I know that for my family, it's been easier to gather together as a family to say morning prayer and evening prayer every day because our life is just much less hectic. So we can form that. But at the same time, Sundays, we need to be deliberate about maintaining the habit of setting aside that time and sitting down for whenever that worship service is streaming, right?

Pastor Andrae: Yes, exactly. Exactly.

Ryan McDermott: And so, and then with Bonhoeffer, the Psalms take pride of place in Life Together. Could you talk a bit about what the place of the Psalms is in our communal worship life?

Pastor Andrae: The Psalms is the prayer book of the Bible, the prayer book of Christ and the apostles, the prayer book of the Church, conveniently placed right in the middle, so they're easy to find, right in the middle of the Scriptures. And the Psalms, traditionally in the liturgy, the psalm in the introit, in the entrance, is the first thing that the Church prays, the first expression of the Church in its gathered worship on a Sunday morning. When we are praying the Psalms and the Lord's Prayer – which I think really the Psalms and the Lord's Prayer inform and shape one another and flow into and out of one another – when we pray those, we are joined to the Church of all ages and, obviously, the Church of today.

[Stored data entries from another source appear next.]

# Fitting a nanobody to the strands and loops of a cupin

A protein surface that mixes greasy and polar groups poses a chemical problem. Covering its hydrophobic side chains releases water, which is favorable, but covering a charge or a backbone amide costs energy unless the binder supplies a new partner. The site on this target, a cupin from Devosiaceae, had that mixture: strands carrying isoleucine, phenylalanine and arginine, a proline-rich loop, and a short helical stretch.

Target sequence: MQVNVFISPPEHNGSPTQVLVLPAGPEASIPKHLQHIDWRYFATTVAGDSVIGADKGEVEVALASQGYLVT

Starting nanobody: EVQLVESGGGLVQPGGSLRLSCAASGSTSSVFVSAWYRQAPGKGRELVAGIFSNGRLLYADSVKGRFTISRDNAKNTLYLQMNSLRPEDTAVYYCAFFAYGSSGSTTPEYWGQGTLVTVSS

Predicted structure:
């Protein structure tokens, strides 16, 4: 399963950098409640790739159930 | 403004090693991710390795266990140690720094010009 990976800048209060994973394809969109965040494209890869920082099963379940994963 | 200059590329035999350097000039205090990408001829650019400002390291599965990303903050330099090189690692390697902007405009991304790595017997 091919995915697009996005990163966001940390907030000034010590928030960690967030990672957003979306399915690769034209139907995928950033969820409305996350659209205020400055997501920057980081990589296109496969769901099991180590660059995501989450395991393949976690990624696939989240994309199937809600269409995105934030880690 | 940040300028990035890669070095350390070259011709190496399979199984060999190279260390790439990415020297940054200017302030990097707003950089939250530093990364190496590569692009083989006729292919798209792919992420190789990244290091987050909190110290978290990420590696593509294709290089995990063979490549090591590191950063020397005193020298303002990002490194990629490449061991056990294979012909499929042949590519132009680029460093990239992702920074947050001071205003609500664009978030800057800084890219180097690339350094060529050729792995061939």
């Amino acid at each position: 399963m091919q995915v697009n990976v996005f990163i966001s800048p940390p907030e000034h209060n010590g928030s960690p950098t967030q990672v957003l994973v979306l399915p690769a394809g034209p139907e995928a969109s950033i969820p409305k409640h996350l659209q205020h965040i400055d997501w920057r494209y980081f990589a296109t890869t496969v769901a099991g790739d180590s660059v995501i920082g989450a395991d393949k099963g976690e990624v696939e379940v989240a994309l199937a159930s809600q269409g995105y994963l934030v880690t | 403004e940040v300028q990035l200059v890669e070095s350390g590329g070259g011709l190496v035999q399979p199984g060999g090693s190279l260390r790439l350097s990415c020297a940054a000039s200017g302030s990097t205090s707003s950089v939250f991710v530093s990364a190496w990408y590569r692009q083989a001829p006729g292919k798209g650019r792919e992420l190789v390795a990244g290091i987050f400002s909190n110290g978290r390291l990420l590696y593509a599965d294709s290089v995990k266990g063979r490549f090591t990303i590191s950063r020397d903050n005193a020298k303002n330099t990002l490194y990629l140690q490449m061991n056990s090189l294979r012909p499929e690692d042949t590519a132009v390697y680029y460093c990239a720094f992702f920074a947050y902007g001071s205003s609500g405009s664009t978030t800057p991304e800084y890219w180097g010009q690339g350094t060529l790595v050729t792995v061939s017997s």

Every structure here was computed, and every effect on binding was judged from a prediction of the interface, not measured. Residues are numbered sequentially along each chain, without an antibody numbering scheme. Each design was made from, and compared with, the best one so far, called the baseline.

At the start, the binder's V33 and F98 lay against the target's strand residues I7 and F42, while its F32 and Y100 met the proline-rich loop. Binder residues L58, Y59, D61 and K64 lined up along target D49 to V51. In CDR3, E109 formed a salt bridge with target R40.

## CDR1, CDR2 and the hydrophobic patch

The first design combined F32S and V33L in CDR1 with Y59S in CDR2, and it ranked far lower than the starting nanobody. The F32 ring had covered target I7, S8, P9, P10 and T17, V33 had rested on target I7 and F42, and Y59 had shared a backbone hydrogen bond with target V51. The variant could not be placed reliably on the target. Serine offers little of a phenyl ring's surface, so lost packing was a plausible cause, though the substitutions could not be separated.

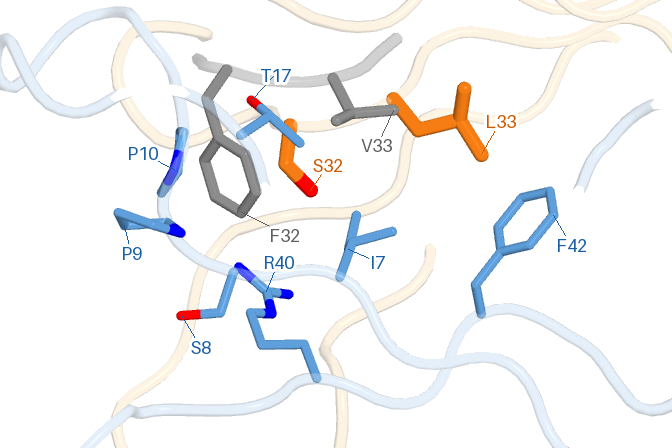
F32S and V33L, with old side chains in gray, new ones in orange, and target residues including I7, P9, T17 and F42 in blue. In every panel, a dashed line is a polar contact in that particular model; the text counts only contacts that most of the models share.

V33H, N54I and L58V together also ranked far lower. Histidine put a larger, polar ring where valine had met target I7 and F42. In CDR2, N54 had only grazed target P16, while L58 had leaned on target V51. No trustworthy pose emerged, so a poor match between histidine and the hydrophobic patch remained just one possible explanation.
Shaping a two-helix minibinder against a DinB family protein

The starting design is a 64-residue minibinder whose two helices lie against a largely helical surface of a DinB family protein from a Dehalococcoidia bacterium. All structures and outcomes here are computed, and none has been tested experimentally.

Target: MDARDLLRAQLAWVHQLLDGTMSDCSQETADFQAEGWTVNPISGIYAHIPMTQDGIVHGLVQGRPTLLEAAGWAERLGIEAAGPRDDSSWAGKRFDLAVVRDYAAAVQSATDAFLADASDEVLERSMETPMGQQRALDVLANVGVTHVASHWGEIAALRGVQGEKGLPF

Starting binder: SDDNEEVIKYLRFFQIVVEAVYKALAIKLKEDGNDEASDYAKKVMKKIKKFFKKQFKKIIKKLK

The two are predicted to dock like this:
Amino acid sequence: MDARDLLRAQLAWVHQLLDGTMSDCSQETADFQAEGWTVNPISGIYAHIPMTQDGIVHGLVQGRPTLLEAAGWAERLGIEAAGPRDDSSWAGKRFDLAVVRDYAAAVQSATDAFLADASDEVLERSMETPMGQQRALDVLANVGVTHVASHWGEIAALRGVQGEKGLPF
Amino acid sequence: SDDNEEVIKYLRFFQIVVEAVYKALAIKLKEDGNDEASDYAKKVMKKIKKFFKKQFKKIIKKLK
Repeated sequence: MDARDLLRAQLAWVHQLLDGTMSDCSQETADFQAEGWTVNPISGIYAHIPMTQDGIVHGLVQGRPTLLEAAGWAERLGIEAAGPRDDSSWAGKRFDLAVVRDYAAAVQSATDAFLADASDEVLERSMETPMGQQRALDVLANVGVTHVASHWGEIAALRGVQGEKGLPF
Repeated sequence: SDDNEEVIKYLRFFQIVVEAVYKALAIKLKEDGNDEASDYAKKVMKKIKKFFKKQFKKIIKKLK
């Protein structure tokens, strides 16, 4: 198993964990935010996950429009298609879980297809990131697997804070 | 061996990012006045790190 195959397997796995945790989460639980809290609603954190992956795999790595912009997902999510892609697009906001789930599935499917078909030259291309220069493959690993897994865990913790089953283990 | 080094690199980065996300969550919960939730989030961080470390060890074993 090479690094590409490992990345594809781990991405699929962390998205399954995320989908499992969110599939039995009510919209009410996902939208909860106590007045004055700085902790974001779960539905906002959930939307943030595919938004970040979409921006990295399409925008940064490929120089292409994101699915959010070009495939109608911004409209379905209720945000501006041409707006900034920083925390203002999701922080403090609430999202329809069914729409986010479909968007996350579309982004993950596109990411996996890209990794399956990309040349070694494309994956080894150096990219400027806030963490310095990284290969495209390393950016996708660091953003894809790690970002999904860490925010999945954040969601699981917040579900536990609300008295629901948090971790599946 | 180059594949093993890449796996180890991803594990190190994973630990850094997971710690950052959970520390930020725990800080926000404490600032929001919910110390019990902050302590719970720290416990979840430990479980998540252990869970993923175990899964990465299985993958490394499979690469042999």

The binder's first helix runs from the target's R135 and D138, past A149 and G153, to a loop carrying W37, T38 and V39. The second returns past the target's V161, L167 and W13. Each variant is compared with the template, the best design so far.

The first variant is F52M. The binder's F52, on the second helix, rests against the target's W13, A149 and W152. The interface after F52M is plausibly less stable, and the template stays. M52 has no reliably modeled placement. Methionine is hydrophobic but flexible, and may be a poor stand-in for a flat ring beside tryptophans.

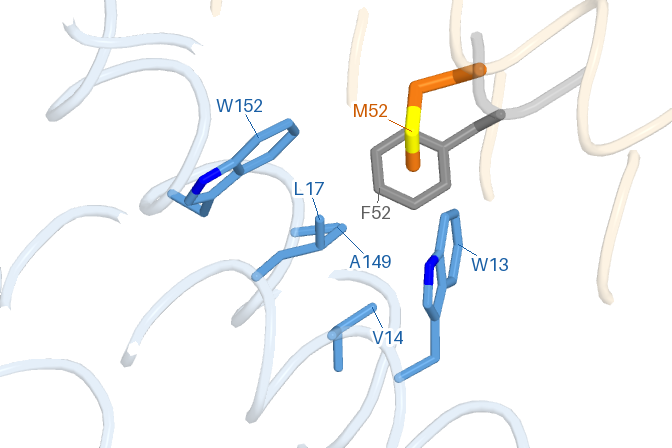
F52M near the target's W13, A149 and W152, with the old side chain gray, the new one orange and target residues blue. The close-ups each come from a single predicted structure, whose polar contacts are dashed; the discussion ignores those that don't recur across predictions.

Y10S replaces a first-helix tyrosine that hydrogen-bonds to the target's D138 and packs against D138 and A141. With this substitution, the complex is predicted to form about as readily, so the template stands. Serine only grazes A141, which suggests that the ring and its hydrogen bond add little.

I think when we pray the Psalms, it's so helpful to understand and think about: how does this apply not just to me in my situation – although it's amazing, right, Ryan, how often we read the Psalms like, “Yeah, wow, this is exactly how I'm feeling. This is what I'm experiencing. This is what I'm going through.” – But then we can also think that Christ prays these Psalms. He prays them as the righteous one. He prays them also as the one who took upon himself the sin and guilt of the world, in the Penitential Psalms that are so commonly prayed in Lent. And the Church prays, the Body of Christ prays these.

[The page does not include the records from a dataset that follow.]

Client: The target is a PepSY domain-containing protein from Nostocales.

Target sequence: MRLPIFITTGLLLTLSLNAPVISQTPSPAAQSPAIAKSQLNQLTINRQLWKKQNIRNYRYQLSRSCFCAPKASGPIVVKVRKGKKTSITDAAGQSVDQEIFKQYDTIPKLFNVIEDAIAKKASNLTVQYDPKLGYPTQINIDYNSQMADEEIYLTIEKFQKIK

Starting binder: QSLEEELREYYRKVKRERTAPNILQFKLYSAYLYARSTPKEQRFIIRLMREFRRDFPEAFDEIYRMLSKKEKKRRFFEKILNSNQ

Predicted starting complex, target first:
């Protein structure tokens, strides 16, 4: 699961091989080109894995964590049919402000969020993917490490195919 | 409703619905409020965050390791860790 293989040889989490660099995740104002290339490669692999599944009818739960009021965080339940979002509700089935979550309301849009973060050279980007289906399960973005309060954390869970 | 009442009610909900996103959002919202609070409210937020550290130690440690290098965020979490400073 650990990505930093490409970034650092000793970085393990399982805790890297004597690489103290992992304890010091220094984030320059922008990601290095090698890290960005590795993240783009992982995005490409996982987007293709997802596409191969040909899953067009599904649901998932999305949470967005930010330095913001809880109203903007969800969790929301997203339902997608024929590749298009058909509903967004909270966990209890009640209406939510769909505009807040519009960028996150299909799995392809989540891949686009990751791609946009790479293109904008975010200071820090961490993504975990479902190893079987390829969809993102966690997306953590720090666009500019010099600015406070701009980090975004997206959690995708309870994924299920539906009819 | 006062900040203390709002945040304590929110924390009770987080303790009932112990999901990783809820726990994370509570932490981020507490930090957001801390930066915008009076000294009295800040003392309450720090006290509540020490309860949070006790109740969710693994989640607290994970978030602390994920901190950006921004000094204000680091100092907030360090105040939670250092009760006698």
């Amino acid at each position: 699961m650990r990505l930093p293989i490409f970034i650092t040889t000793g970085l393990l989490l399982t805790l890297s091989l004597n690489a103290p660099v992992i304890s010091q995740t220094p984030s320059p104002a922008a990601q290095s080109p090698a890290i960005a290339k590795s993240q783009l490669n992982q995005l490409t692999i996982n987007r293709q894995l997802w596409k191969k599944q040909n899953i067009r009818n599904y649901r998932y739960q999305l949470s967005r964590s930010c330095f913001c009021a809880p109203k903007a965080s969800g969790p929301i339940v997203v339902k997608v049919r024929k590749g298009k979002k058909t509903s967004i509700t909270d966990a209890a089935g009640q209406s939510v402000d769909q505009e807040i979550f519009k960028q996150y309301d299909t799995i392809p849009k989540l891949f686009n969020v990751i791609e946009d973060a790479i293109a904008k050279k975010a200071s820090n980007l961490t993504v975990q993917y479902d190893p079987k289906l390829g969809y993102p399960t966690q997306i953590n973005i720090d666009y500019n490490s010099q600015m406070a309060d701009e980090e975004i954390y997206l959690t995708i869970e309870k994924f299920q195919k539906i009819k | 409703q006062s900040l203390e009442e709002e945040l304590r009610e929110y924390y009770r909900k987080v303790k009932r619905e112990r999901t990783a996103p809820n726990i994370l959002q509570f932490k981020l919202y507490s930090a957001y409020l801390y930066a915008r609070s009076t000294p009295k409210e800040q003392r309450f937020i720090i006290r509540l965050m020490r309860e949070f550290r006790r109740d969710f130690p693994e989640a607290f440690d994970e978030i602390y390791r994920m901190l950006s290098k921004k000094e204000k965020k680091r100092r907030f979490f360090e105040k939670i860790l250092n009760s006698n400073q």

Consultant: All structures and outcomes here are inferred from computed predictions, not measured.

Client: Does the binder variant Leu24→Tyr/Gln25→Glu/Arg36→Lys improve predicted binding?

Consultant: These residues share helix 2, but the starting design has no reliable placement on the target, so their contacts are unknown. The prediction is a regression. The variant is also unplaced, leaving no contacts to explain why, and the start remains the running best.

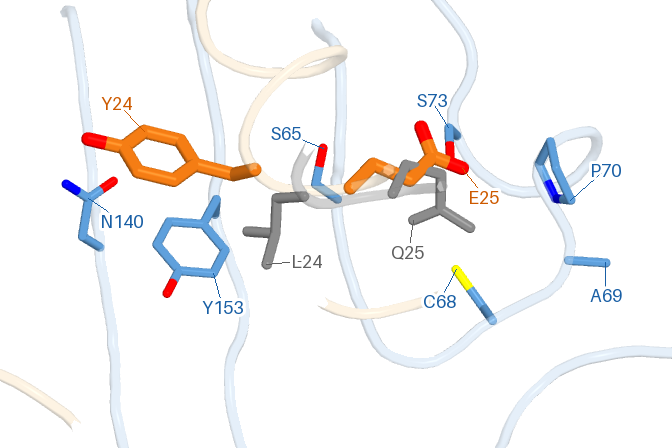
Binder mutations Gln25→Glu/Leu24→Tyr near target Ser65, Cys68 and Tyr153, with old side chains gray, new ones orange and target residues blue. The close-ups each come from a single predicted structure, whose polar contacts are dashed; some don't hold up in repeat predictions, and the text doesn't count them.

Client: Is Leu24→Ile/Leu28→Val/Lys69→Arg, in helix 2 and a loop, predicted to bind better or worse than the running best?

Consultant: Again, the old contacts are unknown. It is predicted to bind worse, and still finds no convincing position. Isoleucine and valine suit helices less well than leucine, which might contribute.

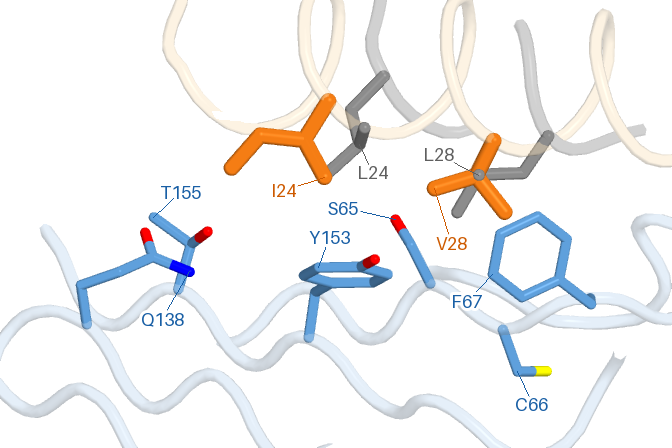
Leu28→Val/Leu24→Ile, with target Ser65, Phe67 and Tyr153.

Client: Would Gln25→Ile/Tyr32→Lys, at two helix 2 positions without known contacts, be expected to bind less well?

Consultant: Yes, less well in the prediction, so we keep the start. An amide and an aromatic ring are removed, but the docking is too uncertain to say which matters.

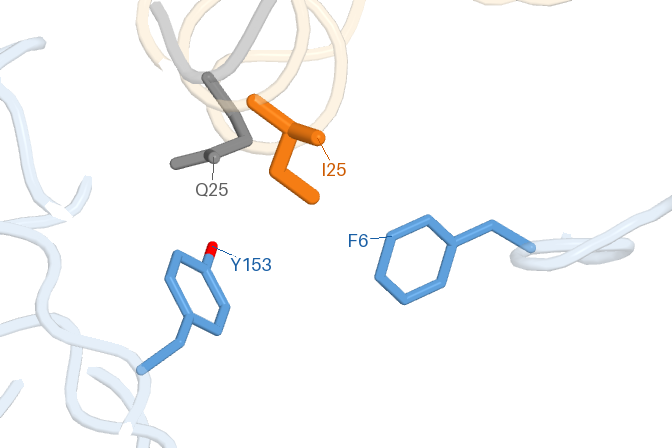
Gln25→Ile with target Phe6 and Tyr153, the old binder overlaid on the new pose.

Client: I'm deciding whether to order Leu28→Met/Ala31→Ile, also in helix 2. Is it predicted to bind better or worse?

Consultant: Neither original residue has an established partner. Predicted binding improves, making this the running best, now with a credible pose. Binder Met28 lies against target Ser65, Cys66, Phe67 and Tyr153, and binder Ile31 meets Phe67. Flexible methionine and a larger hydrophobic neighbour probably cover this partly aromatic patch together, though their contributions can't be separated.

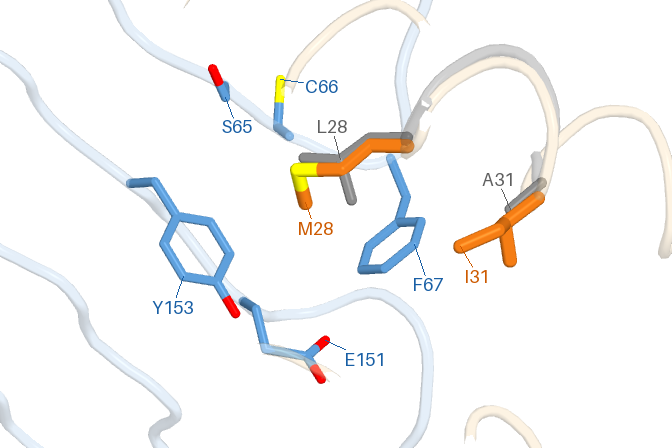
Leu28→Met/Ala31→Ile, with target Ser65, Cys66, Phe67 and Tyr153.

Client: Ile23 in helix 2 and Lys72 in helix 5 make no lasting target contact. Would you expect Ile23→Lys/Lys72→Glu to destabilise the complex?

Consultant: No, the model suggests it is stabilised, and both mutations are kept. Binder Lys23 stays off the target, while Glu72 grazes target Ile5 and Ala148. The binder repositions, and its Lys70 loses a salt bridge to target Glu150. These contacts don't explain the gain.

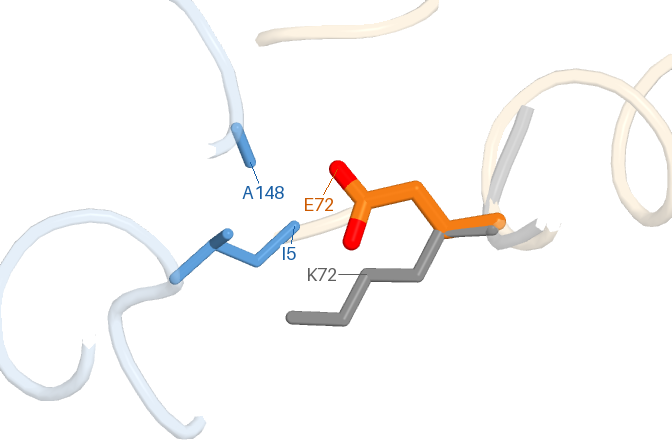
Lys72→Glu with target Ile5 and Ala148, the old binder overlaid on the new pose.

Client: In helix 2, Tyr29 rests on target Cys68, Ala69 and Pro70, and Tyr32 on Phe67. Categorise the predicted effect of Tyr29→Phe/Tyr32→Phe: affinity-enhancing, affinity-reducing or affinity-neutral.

So yeah, Bonhoeffer really expresses that very well in the book Life Together that I mentioned. And also in a really, excellent little book simply called Psalms: The Prayer Book of the Bible, where he groups the Psalms together. He starts out with just a theology of prayer. The first few pages, I think honestly, is the best thing I've read on prayer, and it's, just like I said, three or four pages. And then he groups the Psalms together in terms of what they express about Creation or repentance. And very Christ-centered, very Christ-centric. That these are the Psalms, these are the prayers of our Lord as he praises them to his Father, for us, as our Intercessor and Mediator.

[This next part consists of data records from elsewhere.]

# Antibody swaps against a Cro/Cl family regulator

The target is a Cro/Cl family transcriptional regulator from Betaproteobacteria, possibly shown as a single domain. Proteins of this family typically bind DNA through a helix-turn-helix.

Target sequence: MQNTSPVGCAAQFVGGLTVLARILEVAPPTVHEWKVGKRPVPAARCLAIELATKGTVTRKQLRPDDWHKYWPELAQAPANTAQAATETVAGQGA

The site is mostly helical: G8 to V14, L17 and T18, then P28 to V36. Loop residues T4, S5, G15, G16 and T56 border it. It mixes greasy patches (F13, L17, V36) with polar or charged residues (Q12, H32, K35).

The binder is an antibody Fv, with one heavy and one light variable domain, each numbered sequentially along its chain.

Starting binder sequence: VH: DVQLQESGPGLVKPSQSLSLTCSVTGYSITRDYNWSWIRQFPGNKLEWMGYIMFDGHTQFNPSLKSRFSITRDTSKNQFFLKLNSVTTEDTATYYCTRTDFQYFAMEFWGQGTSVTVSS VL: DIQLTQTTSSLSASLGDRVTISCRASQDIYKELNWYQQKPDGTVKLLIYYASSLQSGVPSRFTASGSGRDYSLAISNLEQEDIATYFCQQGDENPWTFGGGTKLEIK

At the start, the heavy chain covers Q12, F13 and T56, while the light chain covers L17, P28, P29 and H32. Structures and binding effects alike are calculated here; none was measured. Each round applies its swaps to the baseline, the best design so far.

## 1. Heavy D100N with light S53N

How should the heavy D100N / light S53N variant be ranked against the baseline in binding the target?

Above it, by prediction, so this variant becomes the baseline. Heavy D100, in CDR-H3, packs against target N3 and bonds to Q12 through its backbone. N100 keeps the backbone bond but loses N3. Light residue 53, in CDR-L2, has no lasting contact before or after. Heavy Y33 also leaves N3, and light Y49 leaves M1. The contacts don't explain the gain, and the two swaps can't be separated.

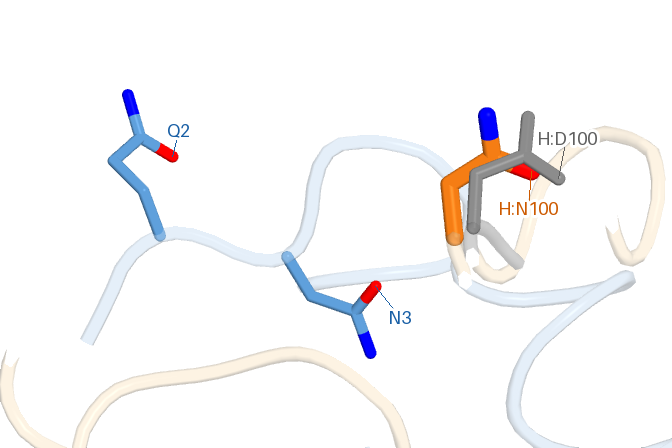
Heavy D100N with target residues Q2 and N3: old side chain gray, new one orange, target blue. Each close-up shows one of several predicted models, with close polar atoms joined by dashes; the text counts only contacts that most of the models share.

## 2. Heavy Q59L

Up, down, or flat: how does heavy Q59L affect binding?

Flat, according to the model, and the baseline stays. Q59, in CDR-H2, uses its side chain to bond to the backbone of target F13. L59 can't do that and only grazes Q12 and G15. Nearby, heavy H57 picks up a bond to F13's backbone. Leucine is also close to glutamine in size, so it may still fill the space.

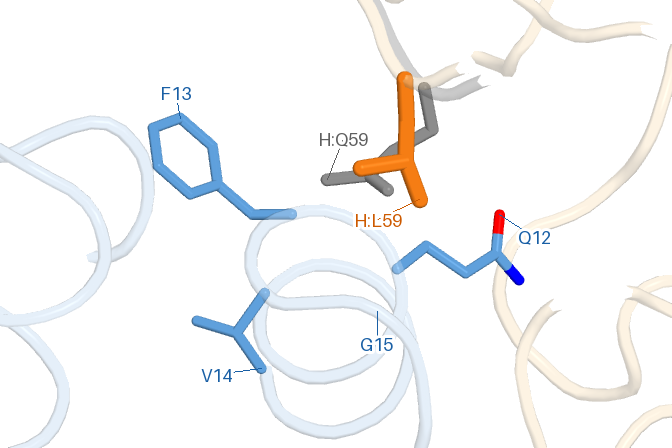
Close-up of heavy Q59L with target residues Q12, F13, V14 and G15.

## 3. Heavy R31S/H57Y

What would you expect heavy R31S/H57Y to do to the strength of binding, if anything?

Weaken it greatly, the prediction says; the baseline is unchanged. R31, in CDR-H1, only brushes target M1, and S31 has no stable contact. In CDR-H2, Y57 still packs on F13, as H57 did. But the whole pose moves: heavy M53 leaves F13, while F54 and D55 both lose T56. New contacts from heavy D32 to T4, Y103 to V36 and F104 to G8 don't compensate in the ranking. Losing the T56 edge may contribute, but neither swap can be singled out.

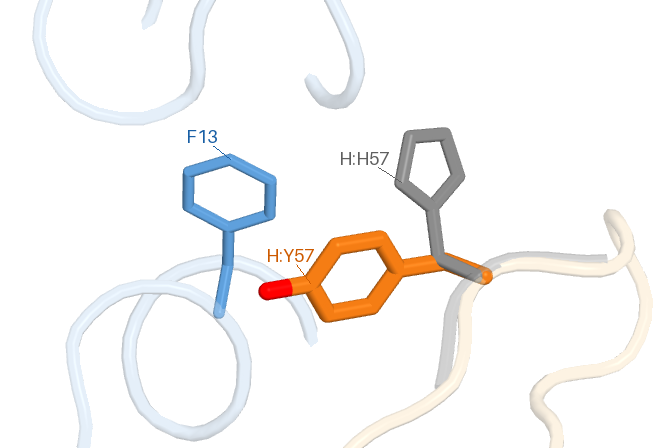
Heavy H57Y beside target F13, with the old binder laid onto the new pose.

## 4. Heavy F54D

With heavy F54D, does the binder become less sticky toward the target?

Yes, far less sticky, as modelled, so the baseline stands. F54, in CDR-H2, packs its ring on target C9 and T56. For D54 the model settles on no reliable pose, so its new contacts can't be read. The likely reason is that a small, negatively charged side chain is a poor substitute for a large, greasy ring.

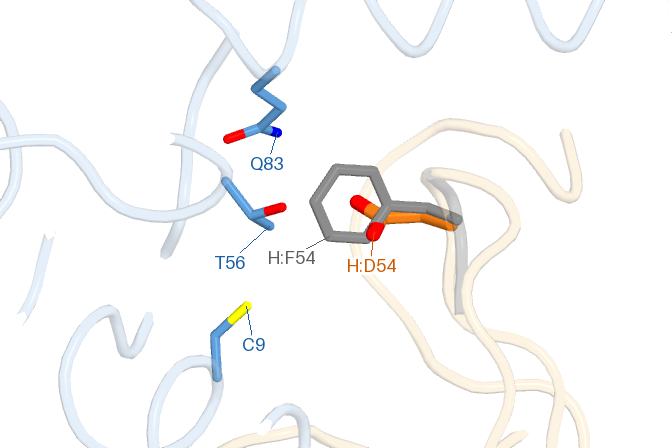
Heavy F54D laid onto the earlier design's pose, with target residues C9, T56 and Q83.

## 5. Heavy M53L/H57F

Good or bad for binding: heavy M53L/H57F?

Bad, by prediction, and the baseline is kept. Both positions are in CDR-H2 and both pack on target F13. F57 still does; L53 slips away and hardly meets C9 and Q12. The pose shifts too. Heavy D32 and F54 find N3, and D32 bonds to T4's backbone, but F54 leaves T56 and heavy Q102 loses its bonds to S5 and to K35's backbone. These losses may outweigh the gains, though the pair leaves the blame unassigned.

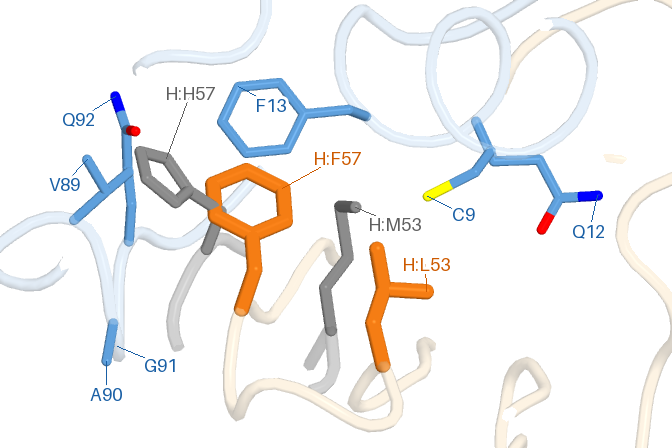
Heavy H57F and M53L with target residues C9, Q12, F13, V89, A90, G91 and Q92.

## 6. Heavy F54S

So yeah, I'm really glad you mentioned that, Ryan. If people have not yet discovered or rediscovered the Psalms for their daily prayer life, now is the time to do it.

Ryan McDermott: And this is actually especially poignant in Holy Week, which is coming up next week, where in the biblical narrative we find Jesus praying the Psalms with his disciples. We know at the Last Supper, they're praying the Psalms of Ascent. Is it 1:15 through 1:18? And so we can read these and be right with Jesus as he's going through his Passion.

Pastor Andrae: That's beautiful. That's beautiful. And then on Good Friday, from the Cross, he cries out, “My God, my God, why have you forsaken me?,” a direct citation from the beginning of Psalm 22. As a matter of fact, historians and biblical scholars say that often, when a Jew would speak the first verse, that was an indication, shorthand, for “I'm indicating the whole of the psalm,” and even that Christ might have said the whole of the psalm, and the Gospel writers are giving that abbreviation, “let the reader understand.”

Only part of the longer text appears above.